“You must come and see it” review: A satisfying Spanish snack
In Spain, there is a tradition called “la hora del vermut” (the vermouth hour) which refers to a short time before lunch when you sip vermouth to prepare your stomach for the meal to come. Spanish director Jonás Truebas’ “You must come and see it”, one of the last joys of the Karlovy Vary competition, barely crosses the hour mark, but it is as sociable and swirling as a draft or ten of sweet fortified wine.
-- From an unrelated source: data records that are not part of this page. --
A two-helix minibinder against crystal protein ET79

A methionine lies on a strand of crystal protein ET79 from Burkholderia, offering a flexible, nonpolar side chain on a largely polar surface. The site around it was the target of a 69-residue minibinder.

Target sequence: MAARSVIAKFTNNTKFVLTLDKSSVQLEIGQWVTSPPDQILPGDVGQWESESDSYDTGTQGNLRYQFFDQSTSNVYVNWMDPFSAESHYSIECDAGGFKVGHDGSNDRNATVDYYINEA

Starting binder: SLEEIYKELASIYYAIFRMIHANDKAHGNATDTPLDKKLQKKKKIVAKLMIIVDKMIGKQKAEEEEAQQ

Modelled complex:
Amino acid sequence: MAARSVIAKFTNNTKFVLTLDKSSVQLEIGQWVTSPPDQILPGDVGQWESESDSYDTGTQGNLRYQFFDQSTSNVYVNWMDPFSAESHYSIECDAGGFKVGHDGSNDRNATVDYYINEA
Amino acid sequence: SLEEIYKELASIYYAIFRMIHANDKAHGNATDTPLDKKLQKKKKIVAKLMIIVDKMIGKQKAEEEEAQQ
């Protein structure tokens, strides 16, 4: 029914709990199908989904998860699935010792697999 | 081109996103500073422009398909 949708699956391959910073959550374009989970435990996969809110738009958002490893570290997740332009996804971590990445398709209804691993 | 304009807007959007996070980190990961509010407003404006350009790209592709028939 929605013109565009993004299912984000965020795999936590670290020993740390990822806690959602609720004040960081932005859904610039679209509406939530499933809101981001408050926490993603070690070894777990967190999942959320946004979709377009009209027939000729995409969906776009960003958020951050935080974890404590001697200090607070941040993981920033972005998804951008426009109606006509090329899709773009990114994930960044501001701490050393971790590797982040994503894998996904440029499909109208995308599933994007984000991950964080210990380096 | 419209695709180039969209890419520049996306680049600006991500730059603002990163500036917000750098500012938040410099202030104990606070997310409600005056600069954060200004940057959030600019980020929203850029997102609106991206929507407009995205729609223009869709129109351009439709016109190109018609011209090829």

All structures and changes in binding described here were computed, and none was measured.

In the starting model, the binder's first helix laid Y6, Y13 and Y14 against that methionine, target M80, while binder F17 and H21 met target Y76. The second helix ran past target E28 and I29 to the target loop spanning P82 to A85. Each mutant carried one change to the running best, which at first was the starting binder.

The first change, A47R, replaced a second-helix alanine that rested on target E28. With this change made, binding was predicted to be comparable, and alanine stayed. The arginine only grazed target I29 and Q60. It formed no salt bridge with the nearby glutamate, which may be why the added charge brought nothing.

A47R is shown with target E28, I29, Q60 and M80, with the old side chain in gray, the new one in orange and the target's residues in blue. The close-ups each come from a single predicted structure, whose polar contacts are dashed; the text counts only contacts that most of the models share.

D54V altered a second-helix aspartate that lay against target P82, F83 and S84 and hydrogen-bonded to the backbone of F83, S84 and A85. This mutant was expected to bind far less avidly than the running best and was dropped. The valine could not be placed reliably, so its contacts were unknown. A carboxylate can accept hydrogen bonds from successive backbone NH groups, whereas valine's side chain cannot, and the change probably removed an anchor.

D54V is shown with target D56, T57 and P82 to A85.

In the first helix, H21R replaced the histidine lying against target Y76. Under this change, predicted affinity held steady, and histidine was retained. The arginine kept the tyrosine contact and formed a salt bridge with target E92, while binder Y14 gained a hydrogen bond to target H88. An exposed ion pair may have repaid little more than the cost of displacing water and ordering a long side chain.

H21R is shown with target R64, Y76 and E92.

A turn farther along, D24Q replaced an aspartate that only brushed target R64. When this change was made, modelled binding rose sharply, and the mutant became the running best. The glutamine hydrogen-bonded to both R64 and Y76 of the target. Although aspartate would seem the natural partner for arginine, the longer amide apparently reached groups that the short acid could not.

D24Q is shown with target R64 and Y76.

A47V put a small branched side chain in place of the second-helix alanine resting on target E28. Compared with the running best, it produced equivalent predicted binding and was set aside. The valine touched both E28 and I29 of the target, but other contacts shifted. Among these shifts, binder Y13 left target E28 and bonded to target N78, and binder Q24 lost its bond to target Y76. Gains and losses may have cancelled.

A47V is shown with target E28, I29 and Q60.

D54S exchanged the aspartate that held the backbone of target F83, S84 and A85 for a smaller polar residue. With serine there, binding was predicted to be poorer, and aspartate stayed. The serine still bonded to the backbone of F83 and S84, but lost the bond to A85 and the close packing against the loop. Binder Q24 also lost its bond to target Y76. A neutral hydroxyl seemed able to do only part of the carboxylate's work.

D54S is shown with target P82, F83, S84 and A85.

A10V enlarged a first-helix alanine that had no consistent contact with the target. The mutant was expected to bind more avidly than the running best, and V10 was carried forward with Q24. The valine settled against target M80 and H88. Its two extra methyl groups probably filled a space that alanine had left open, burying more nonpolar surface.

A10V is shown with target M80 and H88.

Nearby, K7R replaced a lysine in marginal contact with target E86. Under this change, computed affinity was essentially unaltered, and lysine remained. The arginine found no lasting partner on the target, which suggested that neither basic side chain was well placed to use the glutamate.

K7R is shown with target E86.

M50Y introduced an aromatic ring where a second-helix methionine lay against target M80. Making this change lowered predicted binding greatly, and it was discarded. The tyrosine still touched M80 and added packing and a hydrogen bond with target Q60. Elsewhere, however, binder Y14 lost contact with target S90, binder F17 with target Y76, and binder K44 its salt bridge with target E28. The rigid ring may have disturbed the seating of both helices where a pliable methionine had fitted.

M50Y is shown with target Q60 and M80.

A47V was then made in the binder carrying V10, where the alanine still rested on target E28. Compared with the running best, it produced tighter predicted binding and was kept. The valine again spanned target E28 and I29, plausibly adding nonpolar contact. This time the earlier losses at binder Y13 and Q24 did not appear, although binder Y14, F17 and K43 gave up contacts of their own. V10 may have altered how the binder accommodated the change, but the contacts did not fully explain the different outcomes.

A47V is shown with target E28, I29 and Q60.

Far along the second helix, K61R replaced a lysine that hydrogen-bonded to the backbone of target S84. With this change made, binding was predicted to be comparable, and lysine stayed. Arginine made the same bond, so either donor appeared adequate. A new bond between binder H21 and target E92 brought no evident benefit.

In fact, it is an aperitif that proves to be so satisfying, so simple and sunny and sage, that you may find yourself filling up on its drowsy scholarly, strangely nourishing pleasures and forgetting lunch altogether.
Even the opening titles are a sparkling, witty delight, appearing on screen in time with a dirty uptempo piano piece which, as we learn from the applause that occurs just when Trueba’s author-director credit is shown, is performed live by pianist Chano Domínguez in a jazz club in Madrid. Paradoxically, the tempo slows down, as Trueba lets Dominguez’s next piece – a peri-pandemic composition titled “Limbo” – play out in its entirety, while in turn lingering in the faces of our four characters.
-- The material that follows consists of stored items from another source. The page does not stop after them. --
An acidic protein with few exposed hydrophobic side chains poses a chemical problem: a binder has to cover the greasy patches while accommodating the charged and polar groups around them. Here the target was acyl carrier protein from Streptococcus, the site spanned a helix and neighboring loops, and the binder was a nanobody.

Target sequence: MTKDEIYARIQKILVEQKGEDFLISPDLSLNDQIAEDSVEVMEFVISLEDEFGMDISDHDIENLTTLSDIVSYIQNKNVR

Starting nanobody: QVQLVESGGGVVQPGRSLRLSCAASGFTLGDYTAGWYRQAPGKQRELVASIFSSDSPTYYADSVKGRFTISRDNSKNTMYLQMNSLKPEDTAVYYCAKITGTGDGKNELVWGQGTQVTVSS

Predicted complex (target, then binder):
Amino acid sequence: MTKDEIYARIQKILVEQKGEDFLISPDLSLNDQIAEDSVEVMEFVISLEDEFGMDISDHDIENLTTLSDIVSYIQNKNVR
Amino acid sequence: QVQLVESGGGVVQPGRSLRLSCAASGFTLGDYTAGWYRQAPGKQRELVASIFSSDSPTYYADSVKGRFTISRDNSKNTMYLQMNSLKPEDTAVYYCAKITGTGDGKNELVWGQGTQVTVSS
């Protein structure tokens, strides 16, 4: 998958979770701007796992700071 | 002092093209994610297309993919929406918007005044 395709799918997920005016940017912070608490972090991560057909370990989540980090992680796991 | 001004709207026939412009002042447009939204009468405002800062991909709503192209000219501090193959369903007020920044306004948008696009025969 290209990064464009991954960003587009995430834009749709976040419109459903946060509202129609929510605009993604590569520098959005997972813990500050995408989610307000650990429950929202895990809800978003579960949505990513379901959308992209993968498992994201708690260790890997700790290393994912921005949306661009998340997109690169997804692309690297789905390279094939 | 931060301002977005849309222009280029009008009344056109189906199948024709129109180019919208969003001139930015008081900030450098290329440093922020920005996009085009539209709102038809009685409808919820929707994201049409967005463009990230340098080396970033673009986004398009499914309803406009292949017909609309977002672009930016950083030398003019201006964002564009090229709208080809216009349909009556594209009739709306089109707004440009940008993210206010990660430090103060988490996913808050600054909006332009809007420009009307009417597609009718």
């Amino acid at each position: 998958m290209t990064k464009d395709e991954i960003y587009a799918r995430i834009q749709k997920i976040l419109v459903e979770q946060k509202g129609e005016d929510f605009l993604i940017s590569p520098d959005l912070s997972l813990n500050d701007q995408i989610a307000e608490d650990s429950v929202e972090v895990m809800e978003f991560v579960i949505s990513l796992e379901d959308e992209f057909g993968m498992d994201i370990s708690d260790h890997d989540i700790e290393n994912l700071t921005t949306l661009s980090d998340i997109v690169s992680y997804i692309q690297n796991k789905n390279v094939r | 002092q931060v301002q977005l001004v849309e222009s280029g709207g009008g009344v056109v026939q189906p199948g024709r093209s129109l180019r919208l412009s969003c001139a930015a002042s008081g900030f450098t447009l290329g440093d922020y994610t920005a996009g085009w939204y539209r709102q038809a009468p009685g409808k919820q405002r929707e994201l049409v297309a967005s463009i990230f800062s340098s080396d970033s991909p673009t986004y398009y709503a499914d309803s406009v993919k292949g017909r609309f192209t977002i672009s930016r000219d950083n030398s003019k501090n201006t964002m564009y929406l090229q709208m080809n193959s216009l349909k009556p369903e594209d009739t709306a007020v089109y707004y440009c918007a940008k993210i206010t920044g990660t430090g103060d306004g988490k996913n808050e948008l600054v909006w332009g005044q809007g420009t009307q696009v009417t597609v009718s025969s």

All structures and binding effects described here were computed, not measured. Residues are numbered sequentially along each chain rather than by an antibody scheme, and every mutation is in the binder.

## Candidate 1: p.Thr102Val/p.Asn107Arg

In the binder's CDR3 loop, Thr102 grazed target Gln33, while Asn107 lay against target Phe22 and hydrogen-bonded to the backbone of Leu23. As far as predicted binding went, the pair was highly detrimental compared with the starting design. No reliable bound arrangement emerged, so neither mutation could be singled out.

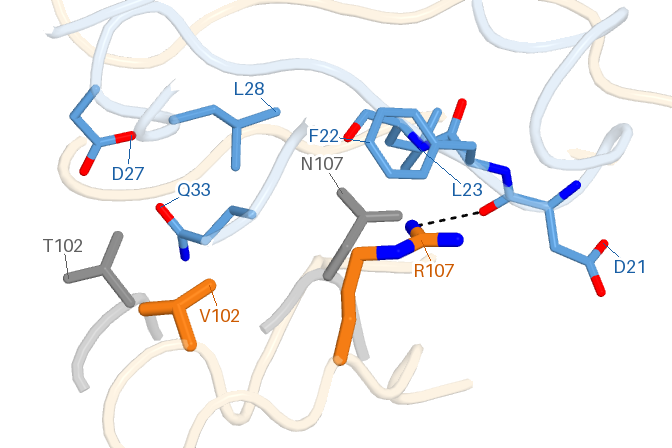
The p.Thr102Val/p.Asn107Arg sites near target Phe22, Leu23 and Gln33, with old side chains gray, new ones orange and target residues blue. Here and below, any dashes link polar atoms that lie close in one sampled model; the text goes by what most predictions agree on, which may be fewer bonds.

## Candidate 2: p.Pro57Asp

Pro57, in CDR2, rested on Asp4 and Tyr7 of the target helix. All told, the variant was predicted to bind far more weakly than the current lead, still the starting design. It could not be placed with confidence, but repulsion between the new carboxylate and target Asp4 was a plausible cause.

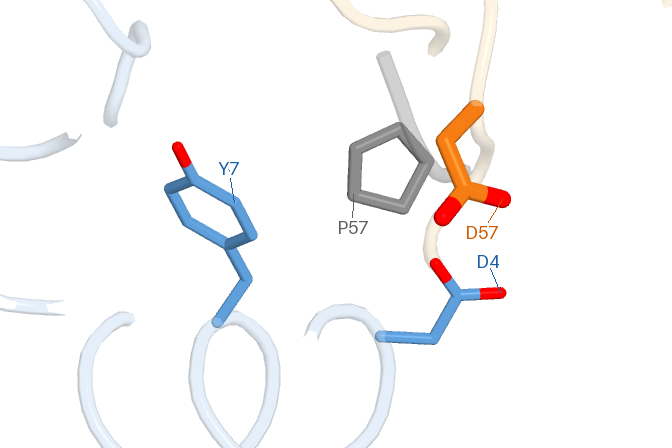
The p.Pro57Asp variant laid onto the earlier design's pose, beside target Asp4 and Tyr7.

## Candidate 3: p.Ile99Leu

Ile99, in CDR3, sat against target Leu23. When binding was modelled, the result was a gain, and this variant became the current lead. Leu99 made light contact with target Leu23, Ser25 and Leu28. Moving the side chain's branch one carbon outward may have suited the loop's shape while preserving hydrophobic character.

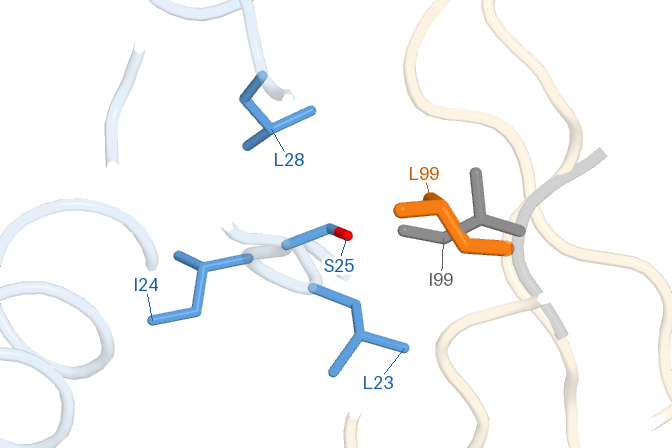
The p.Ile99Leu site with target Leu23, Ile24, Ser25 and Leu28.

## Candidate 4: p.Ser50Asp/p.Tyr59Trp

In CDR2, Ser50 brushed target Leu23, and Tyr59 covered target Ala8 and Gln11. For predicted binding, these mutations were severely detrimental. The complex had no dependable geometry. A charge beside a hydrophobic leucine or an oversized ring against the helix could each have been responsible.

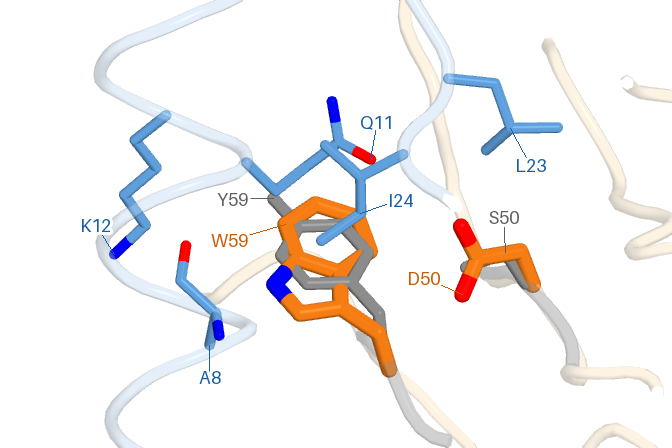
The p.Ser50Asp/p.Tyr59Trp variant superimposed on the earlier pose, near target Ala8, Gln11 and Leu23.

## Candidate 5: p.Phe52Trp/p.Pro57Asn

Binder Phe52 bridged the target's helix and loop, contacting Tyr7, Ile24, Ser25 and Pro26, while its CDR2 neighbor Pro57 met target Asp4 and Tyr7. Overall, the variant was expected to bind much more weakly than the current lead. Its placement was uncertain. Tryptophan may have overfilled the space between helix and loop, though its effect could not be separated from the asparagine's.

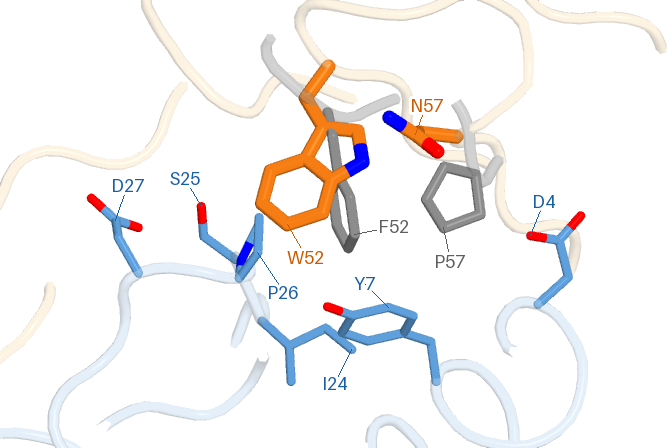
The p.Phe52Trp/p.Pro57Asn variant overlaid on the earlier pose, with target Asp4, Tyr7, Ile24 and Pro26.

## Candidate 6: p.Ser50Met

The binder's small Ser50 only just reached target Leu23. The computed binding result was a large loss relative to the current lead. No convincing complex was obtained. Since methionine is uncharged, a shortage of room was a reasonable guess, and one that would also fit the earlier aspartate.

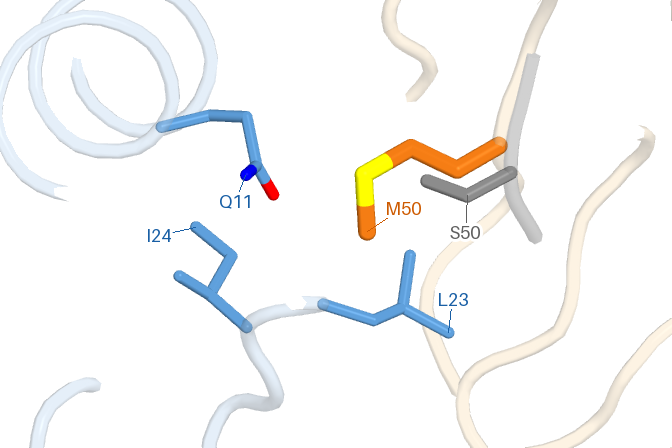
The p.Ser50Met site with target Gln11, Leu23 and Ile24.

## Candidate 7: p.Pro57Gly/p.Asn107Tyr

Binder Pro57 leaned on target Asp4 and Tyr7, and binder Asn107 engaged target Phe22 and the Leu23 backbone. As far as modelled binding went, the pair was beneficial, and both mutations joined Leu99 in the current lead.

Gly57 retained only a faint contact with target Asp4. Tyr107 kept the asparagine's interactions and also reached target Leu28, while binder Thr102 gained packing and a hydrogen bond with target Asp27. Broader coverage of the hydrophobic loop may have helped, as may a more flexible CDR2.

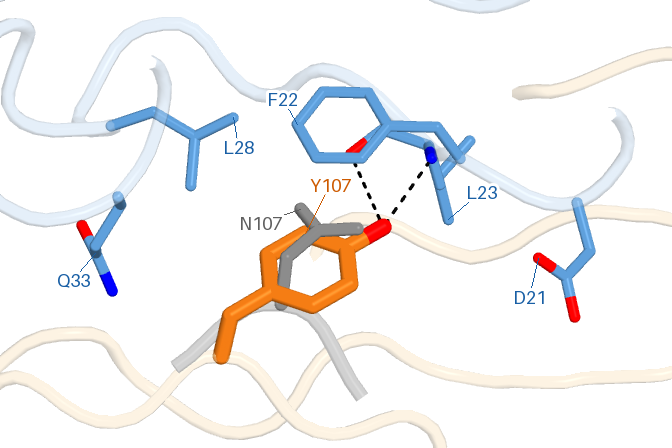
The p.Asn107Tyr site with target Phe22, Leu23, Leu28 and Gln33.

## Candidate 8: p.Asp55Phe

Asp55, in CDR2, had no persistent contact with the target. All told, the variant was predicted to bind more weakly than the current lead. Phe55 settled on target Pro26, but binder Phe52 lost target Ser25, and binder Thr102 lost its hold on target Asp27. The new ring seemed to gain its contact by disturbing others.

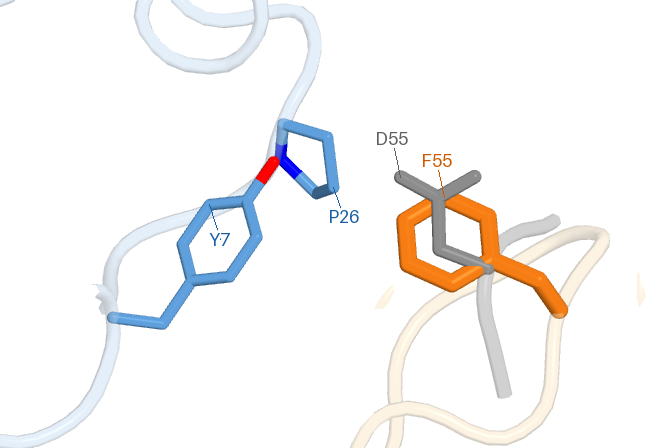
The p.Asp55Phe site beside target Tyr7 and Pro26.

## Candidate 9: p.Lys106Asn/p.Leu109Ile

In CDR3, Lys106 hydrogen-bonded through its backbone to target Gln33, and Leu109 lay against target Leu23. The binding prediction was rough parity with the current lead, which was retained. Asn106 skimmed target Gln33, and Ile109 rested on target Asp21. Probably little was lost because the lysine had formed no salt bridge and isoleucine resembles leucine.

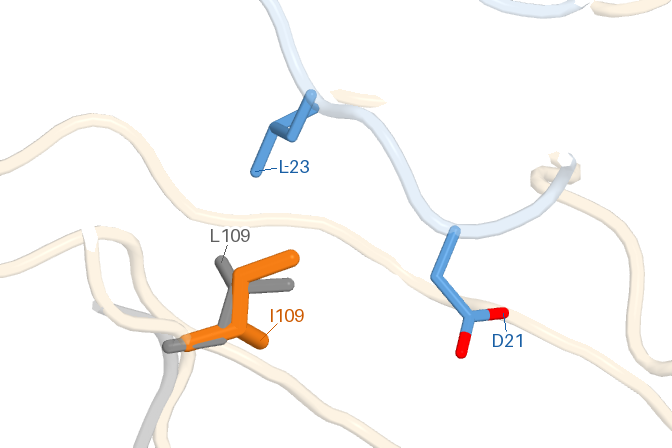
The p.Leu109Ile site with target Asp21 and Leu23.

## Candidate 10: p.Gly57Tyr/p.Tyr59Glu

We do not know their names or their relationship yet. But these calm portraits, shot in Santiago Racaj’s appealingly warm-toned Academy-ratio images, give us surprisingly intimate access to them as individuals: It’s funny how much you can tell about a person by watching them look. It is Elena (Itsaso Arana), delighted and attentive, whose glasses give her a vaguely owl-like, intellectual air. There is her crumpled partner Daniel (Vitor Sanz), a little less transported, a little more restless. It is dark-eyed Guillermo (Francesco Carril), who nods gently to one of the composition’s hidden rhythms. And it is his beautiful partner Susana (Irene Escolar), who enjoys the show, but also, it seems, the company, who looks at the others and smiles.
Just when you think the whole movie is set to be some kind of experimental essay about spectators, the concert ends and the four return to their table. During their beautifully naturalistic, well-observed conversation (Trueba’s script was completed with his four actors), we understand that the two couples go far back, even though they had recently seen less of each other. In part, it’s because of the pandemic. This is partly because Guillermo and Susana – who reveal that she is pregnant – have recently moved out of Madrid to a nearby village; their new house is “what” they claim their old friends “must come and see.”
The conversation is warm, but a little cautious. There remains a small gravel in the gears of their social interaction, which must be immediately recognizable to anyone who has felt rusty by restoring contact with close friends after a long separation. Later, back in their apartment, while reading in bed as if they were in an early Woody Allen movie, Elena and Daniel discuss the pros and cons of visiting. Daniel, an artist who tends to tingle restlessly in office, sourly suggests that the insistence on Guillermo and Susana’s invitation is in fact a coded rebuke that they have not made the same life stage choices they have.
Six months later, however, they are on the train from Madrid one midsummer afternoon, while Bill Callahan’s fantastic “Let’s move to the country” plays. Later, Daniel will hum a few beats of the song: The film is full of these little crosses and curls, as fragments of prose poetry and literature and music slide from the soundtrack into the characters’ mouths and back again. It is as if the film is a collective unconscious where ideas and themes tumble around and bubble to the surface via various ways of expression.
More straight forward, the rest of the story is simply that visit. There is a house tour, an al fresco dinner, a game of double ping pong and a walk in the overgrown meadow nearby. Elena gets a thistle stuck in the sandal.
It’s about as loud as the drama gets. “You Have to Come and See It” is less about plot than mood, and despite its light-hearted intellectualism, less about ideas than fleeting, vanishing experience: a kind of contemporary nostalgia. When Elena insists on reading the last page of the book she is passionate about (“You Must Change Your Life” by Peter Sloterdijk), it does not feel as if we are expected to understand its political and philosophical complexity. Rather, the sequence exists for how the other three react: their sideways glances, their repressed fun, their loving “it is so Elena “tolerance.
As with any film with white, heterosexual, bourgeois Europeans strolling in the sun and talking without embarrassment about art and ethics and the like, the spirit of Eric Rohmer hovers benignly. But it ends with a benevolent flourishing: the image changes to grainy 8 mm to reveal Trueba himself who gives direction, the sound guy who dangles with his boom microphone, the actors – who have not seemed to perform at all – break character between the shots. It’s as if to say, look, this wonderful, gossamer afternoon we’ve spent together has felt real in a way that only something as unreal as a movie can feel. And if that does not make much sense, well, you have to come and see it.